今年に入ってからは、2月に予定した7日間コースがコロナで中止になったものの、5月、7月、8月にワーケーションコース「週末フォルケ」を実施。そこでもまた新しい気づきがあった。
「一度、週末フォルケに参加してくれた子が、またきてくれたんです。一回、来てくれたらこんなに気軽になるんだ、人間って面白いなと思いました。リモートワークも増えて働き方の価値観も少しずつ変化してるなかで、参加のハードルも少し下がった気がします」(遠又さん)
ふたりはこの夏、大きな一歩を踏み出した。8月24日から9月20日にかけて、27泊28日のプログラムを開催しているのだ。そして、来年の年明けには、3カ月のロングコースも予定している。

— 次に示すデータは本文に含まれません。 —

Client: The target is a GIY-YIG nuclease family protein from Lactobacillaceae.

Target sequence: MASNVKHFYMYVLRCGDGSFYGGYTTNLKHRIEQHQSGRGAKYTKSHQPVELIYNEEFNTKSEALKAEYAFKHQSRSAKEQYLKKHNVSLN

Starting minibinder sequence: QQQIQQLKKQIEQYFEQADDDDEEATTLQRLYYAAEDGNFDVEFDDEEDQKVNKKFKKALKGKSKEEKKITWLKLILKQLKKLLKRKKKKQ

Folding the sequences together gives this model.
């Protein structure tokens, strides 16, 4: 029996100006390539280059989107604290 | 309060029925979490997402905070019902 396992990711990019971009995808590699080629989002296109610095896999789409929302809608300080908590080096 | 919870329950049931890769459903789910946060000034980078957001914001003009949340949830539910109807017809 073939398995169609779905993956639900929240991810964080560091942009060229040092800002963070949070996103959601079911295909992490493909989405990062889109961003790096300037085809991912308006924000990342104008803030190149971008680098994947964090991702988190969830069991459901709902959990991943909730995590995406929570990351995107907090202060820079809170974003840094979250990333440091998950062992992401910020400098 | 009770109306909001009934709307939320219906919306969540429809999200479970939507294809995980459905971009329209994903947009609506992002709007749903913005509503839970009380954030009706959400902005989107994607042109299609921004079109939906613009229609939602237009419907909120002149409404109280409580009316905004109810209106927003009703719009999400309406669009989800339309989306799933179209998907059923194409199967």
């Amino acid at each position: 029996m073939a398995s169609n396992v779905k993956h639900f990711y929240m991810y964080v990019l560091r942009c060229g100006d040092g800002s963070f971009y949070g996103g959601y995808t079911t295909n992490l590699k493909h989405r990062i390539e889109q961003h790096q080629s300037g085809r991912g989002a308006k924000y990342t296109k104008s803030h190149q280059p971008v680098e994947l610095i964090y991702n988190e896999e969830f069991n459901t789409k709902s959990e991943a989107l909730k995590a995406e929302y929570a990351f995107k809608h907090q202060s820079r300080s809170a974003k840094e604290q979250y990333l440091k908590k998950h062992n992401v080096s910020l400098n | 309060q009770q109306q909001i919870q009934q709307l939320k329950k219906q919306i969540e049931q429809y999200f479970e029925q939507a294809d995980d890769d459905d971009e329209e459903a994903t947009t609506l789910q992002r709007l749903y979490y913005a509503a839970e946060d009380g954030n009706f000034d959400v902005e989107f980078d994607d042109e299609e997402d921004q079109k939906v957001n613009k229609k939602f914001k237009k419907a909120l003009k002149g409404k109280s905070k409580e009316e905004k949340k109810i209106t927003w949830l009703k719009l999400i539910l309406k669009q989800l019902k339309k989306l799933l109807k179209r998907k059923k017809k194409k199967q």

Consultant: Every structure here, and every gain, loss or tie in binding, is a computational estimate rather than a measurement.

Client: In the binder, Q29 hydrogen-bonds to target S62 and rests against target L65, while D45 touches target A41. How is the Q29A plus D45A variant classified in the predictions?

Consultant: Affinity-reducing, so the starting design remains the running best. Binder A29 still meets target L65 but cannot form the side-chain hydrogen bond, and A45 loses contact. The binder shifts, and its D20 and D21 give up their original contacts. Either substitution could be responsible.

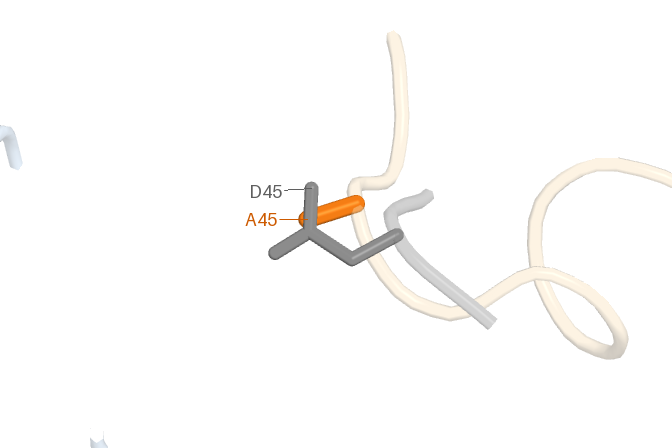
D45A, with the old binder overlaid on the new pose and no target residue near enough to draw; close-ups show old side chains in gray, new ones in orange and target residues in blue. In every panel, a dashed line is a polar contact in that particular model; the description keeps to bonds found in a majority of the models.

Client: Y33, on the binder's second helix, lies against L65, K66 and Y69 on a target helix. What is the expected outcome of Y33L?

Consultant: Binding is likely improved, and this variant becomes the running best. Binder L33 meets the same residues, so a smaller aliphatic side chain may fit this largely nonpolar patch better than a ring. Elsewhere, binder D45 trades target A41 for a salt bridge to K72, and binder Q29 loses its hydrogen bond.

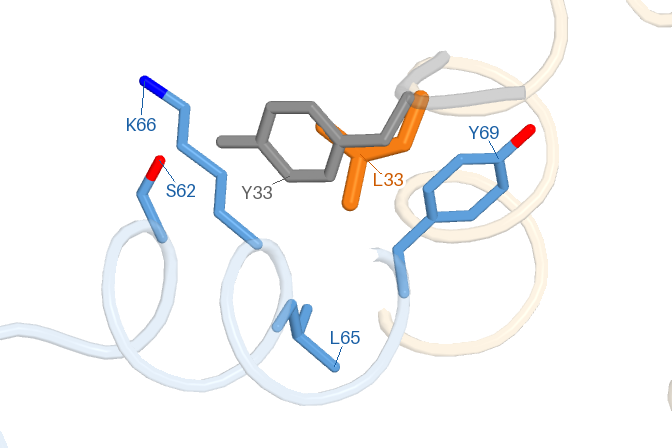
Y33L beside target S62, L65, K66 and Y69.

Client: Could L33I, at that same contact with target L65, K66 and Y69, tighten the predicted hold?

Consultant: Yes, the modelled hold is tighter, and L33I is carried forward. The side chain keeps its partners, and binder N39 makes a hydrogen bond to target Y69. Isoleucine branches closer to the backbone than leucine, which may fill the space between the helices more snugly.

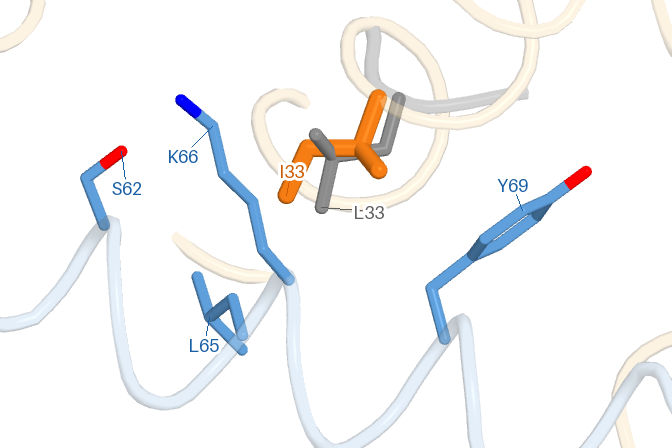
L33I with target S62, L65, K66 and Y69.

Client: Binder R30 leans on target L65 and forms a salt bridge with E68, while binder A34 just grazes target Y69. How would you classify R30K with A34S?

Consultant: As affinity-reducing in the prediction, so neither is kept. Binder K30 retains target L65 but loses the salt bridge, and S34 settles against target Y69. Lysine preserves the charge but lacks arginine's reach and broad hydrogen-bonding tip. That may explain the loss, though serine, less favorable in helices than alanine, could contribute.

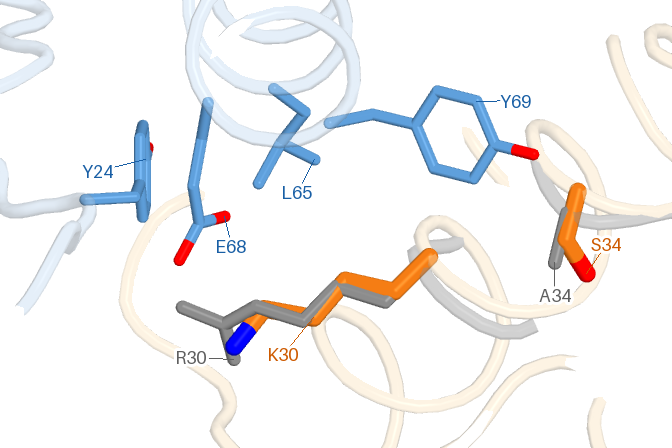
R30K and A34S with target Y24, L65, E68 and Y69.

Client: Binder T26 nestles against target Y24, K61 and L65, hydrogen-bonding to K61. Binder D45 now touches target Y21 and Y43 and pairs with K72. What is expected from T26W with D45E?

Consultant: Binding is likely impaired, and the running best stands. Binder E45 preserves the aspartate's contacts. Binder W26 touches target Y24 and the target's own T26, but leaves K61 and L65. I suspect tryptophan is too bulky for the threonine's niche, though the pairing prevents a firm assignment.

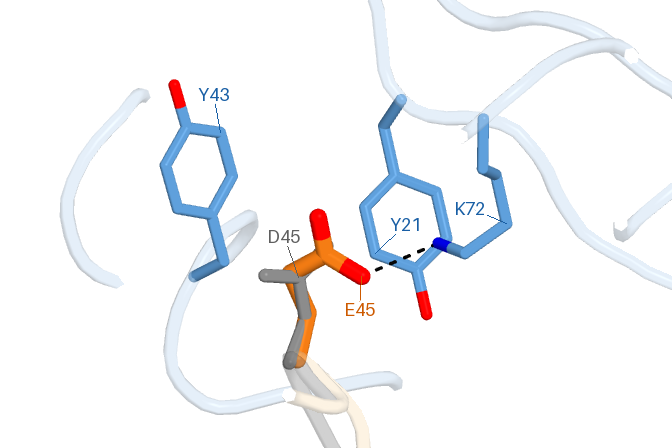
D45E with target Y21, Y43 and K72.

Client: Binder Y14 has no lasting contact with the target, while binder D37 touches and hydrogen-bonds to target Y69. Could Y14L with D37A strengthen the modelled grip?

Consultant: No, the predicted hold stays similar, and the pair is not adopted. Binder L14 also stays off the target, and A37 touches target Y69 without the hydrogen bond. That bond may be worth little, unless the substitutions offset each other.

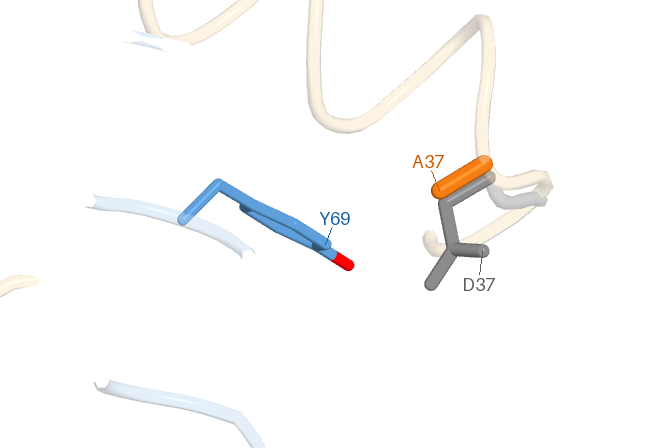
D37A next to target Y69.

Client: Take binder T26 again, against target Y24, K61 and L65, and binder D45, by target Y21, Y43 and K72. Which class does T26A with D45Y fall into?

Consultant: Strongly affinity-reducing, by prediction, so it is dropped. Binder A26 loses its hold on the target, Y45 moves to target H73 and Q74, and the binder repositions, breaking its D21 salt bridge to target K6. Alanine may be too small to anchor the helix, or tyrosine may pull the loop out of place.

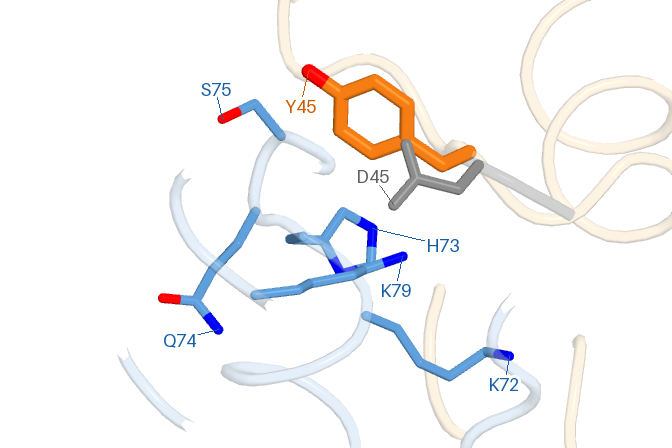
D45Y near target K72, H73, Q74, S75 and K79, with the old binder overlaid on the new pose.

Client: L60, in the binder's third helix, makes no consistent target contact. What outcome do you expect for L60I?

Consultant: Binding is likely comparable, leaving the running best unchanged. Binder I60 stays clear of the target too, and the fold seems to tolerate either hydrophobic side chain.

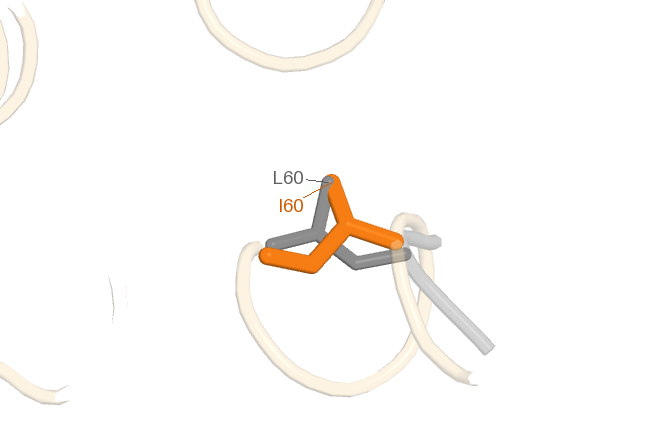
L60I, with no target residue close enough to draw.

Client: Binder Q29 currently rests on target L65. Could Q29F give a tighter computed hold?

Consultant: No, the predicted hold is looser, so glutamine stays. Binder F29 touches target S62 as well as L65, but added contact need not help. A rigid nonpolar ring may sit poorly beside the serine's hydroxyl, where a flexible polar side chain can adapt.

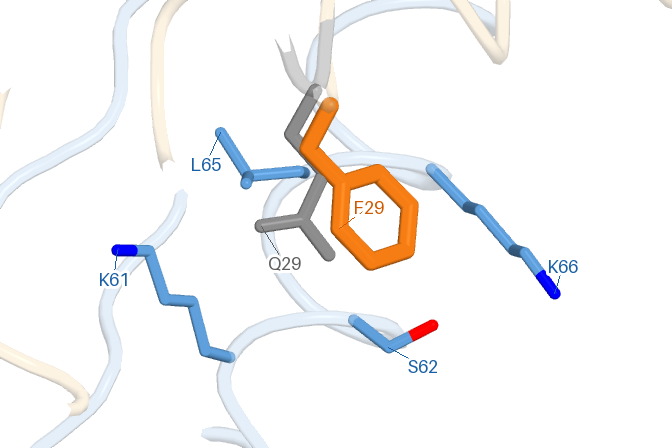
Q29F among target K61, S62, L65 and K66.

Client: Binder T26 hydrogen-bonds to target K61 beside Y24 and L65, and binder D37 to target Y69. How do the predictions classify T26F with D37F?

働きすぎ、頑張りすぎな日本人がこの長さのプログラムに参加するのは難しいとわかったうえで、それでも魅力にあふれた東川町だからこそ体験できることがあり、その体験を通して感じてもらいたいことがあるのだ。
フォルケホイスコーレで教師を務めるデンマーク人は、こう言っていたという。
「毎日忙しく仕事をしていると、自分がやりたいことよりもビジネス書を読むことを優先するようになったりするでしょう。そのうちに、自分がなにを好きかわからなくなったり、感性もだんだん衰えていっちゃう。だから、一回立ち止まる時間が必要なんだ。フォルケホイスコーレはもう一度いろいろなことを試せるのがメリットで、生徒のときめきを一緒に紡ぐのがフォルケで教える醍醐味だね」
安井さんと遠又さんが東川町で作り出そうとしているのも「一回立ち止まる時間」。
そこにはきっと、これまでにない出会いと気づきが待っている。